Depuis le mois d'août, nous avons travaillé ardemment sur de nombreux domaines, avec sérieux et bonne humeur :

  • recherche de candidats - annonces, présentation du projet... (une quarantaine de contacts à ce jour, une installation effective et un autre projet sérieux en cours). Nous ne sommes absolument pas pressés de "remplir" la ferme car il est important de réussir chaque installation.
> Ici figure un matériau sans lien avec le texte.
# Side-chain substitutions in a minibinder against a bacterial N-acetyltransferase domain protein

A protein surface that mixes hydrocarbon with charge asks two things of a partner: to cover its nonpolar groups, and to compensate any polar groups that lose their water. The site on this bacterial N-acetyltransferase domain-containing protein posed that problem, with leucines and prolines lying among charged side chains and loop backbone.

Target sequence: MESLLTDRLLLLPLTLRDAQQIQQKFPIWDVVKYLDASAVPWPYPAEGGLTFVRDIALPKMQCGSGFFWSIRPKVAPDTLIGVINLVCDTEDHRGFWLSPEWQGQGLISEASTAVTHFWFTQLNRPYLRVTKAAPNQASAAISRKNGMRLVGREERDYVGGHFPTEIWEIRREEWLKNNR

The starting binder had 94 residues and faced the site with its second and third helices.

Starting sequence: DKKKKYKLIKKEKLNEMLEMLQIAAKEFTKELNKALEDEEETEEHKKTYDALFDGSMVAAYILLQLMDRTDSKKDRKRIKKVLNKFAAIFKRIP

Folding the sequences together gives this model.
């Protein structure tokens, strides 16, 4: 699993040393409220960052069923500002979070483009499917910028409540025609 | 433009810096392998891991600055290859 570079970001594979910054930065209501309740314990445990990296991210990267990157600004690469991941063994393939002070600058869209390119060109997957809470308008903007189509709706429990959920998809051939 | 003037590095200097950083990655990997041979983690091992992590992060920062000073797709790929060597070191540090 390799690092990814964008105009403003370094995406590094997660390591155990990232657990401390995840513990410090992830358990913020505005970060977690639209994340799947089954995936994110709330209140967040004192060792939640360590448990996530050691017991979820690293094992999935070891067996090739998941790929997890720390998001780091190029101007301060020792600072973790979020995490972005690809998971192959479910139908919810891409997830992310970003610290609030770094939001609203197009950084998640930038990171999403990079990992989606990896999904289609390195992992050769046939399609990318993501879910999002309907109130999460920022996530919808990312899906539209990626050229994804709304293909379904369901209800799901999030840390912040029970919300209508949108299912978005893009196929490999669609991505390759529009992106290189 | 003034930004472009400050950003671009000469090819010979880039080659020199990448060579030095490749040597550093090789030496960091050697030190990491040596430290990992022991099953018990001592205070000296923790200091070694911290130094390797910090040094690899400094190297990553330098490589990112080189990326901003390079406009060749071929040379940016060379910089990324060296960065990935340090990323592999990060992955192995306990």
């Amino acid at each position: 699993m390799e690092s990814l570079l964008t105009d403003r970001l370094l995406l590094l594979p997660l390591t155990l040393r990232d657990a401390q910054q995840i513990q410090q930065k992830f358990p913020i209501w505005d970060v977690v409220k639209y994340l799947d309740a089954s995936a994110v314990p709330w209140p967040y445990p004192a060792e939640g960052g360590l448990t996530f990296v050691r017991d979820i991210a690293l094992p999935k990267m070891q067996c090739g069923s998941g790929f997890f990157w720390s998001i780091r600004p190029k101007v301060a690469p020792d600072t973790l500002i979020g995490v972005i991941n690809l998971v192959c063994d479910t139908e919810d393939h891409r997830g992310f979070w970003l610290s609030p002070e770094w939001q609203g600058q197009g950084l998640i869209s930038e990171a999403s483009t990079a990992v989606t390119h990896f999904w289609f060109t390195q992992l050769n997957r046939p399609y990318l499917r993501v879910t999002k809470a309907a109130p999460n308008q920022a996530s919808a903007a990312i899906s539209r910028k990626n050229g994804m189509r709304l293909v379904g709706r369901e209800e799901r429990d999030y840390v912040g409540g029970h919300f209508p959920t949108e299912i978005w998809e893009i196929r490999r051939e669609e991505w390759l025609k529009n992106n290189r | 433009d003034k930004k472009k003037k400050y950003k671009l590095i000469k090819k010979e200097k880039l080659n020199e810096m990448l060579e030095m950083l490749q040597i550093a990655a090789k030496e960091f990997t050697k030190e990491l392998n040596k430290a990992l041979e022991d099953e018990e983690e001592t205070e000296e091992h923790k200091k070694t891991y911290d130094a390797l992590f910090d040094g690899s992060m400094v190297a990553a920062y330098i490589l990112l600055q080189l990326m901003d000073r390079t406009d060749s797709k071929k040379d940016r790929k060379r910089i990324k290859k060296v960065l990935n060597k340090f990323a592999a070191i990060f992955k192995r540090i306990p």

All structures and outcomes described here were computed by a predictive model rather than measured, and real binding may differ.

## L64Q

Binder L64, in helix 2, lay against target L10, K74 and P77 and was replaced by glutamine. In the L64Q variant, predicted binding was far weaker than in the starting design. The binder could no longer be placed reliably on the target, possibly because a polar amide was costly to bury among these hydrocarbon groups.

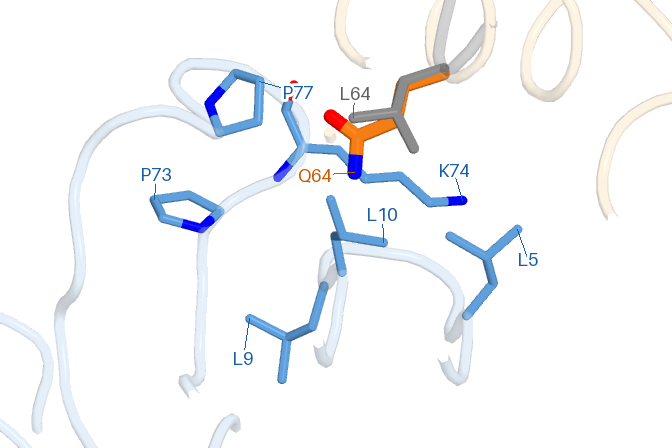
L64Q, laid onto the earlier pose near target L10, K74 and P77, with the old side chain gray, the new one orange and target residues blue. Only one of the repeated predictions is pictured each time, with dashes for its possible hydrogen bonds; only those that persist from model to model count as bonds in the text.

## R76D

Nous prenons le temps de discuter des grandes orientations avec nos premiers "installés" que nous considérons comme des associés !
  • mise en place d'une organisation juridique efficiente et juste pour tous,
  • résolution de difficultés juridiques liées à l'autorisation d'exploiter sur les terres (tout est réglé maintenant),
  • installation professionnelle sur la ferme de Evelyne Mathevon qui prend en charge l'exploitation d'une partie des terres durant la période précédant les futures installations,
  • conception du site Internet
  • approfondissement des bases du projets,
  • rencontre de partenaires locaux et nationaux, construction d'un réseau,
  • réflexions sur les circuits de distribution,
  • affectation des bâtiments,
  • mise en place du réseau collectif d'irrigation,
  • plantation de 2 km de haies : le mauvais temps nous a fait renoncer à planter cet hiver et nous allons attendre l'automne pour planter dans de meilleurs conditions,
  • semis d'engrais verts sur les 18 HA en plaine (luzerne, trèfle, etc.),
  • réfection de la maison d'habitation qui a accueilli Hélène, Nicolas et leur fils Naoko,
  • mise en place de réunions bimensuelles pour avancer sur le fonctionnement de la ferme, la rédaction d'une charte et d'un règlement intérieur..
  • etc.

 

C'est un plaisir de rencontrer tous ces acteurs d'une agriculture nouvelle et de voir le projet avancer. C'est également un plaisir de voir comme le projet est bien accueilli par tous.

 

A suivre.....

 

 

 

 

 

Écrire commentaire

Commentaires : 4
  • #1

    COSTIL Joel (mardi, 23 avril 2013 18:44)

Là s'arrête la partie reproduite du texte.